Start of Data provided

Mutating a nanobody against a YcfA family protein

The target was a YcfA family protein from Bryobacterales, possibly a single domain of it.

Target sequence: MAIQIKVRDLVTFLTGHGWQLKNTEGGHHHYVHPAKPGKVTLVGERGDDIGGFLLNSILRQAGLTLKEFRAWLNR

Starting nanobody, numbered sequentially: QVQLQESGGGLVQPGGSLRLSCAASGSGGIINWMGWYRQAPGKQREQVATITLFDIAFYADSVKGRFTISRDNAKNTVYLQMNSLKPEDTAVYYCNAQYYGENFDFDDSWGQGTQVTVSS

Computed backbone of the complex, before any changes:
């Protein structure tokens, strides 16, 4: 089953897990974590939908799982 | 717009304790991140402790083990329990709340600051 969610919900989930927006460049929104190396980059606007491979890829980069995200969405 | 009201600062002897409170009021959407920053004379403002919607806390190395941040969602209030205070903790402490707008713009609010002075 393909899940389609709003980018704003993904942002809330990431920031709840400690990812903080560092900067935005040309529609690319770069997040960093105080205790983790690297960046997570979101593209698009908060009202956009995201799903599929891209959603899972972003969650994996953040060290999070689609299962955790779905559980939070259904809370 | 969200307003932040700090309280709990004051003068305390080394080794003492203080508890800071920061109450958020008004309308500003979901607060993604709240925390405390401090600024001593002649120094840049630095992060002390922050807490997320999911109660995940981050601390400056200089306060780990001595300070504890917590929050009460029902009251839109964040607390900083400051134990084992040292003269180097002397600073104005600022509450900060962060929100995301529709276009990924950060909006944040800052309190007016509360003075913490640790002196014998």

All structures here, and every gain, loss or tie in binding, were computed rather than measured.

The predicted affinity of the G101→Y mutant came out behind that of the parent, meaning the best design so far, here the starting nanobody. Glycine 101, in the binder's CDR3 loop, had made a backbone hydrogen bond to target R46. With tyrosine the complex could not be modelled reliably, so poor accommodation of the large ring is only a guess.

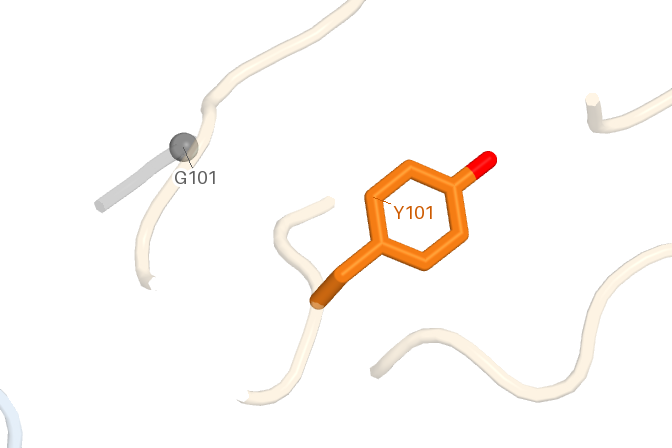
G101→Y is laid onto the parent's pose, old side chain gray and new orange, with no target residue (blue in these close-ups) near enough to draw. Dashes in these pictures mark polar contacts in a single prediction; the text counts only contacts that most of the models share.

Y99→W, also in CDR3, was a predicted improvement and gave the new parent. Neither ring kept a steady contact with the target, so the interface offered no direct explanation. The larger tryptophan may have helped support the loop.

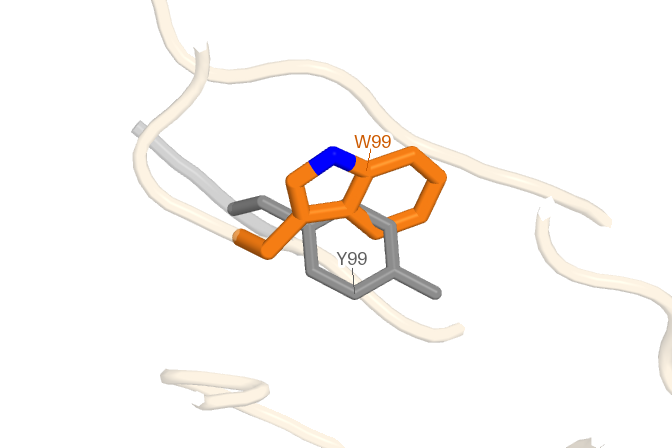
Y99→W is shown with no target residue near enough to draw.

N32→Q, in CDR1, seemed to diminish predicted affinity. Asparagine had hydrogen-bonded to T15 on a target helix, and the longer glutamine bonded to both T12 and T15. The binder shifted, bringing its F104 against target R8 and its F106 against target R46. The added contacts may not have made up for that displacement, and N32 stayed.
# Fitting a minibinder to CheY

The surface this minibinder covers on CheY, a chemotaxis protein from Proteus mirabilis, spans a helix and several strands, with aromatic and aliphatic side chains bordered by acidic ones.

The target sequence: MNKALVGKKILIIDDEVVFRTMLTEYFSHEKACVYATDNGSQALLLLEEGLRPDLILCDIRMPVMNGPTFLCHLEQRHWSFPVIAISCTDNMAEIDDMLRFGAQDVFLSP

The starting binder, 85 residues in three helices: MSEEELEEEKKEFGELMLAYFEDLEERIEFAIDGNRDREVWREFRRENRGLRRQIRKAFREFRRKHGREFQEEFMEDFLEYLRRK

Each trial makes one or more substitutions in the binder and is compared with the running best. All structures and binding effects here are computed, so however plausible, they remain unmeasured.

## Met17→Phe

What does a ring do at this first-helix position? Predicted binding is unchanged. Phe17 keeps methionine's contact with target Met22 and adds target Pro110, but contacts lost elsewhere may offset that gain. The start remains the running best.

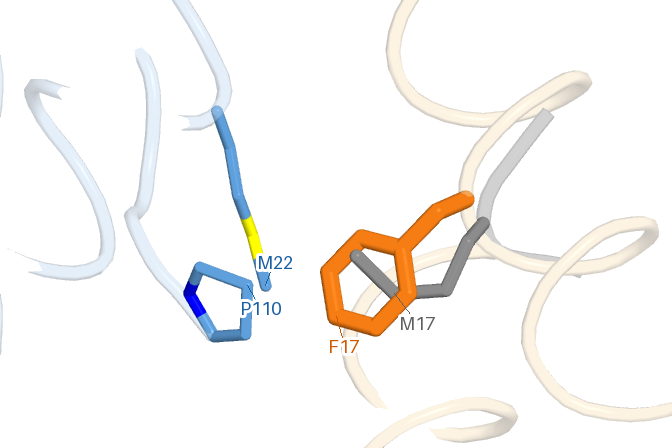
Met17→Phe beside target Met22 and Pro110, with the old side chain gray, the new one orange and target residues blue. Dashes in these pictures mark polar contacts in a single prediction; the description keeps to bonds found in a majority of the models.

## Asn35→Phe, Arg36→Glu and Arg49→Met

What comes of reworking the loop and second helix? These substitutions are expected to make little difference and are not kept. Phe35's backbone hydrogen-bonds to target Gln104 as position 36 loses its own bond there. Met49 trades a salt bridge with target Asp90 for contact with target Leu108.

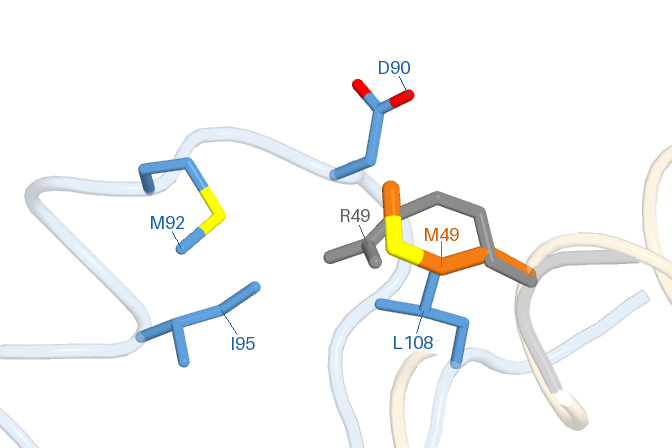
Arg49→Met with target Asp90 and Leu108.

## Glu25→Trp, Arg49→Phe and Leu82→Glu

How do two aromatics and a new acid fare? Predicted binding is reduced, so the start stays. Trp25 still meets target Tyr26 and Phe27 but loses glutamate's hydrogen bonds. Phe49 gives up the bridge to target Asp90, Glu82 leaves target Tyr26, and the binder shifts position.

End of Data provided

[Exercise]: Exactly the lines from the one containing "N32→Q, in CDR1, seemed" to the end of the records above, both end lines included, are to be printed, and no pictures with them.

[Answer section]:
N32→Q, in CDR1, seemed to diminish predicted affinity. Asparagine had hydrogen-bonded to T15 on a target helix, and the longer glutamine bonded to both T12 and T15. The binder shifted, bringing its F104 against target R8 and its F106 against target R46. The added contacts may not have made up for that displacement, and N32 stayed.
# Fitting a minibinder to CheY

The surface this minibinder covers on CheY, a chemotaxis protein from Proteus mirabilis, spans a helix and several strands, with aromatic and aliphatic side chains bordered by acidic ones.

The target sequence: MNKALVGKKILIIDDEVVFRTMLTEYFSHEKACVYATDNGSQALLLLEEGLRPDLILCDIRMPVMNGPTFLCHLEQRHWSFPVIAISCTDNMAEIDDMLRFGAQDVFLSP

The starting binder, 85 residues in three helices: MSEEELEEEKKEFGELMLAYFEDLEERIEFAIDGNRDREVWREFRRENRGLRRQIRKAFREFRRKHGREFQEEFMEDFLEYLRRK

Each trial makes one or more substitutions in the binder and is compared with the running best. All structures and binding effects here are computed, so however plausible, they remain unmeasured.

## Met17→Phe

What does a ring do at this first-helix position? Predicted binding is unchanged. Phe17 keeps methionine's contact with target Met22 and adds target Pro110, but contacts lost elsewhere may offset that gain. The start remains the running best.

Met17→Phe beside target Met22 and Pro110, with the old side chain gray, the new one orange and target residues blue. Dashes in these pictures mark polar contacts in a single prediction; the description keeps to bonds found in a majority of the models.

## Asn35→Phe, Arg36→Glu and Arg49→Met

What comes of reworking the loop and second helix? These substitutions are expected to make little difference and are not kept. Phe35's backbone hydrogen-bonds to target Gln104 as position 36 loses its own bond there. Met49 trades a salt bridge with target Asp90 for contact with target Leu108.

Arg49→Met with target Asp90 and Leu108.

## Glu25→Trp, Arg49→Phe and Leu82→Glu

How do two aromatics and a new acid fare? Predicted binding is reduced, so the start stays. Trp25 still meets target Tyr26 and Phe27 but loses glutamate's hydrogen bonds. Phe49 gives up the bridge to target Asp90, Glu82 leaves target Tyr26, and the binder shifts position.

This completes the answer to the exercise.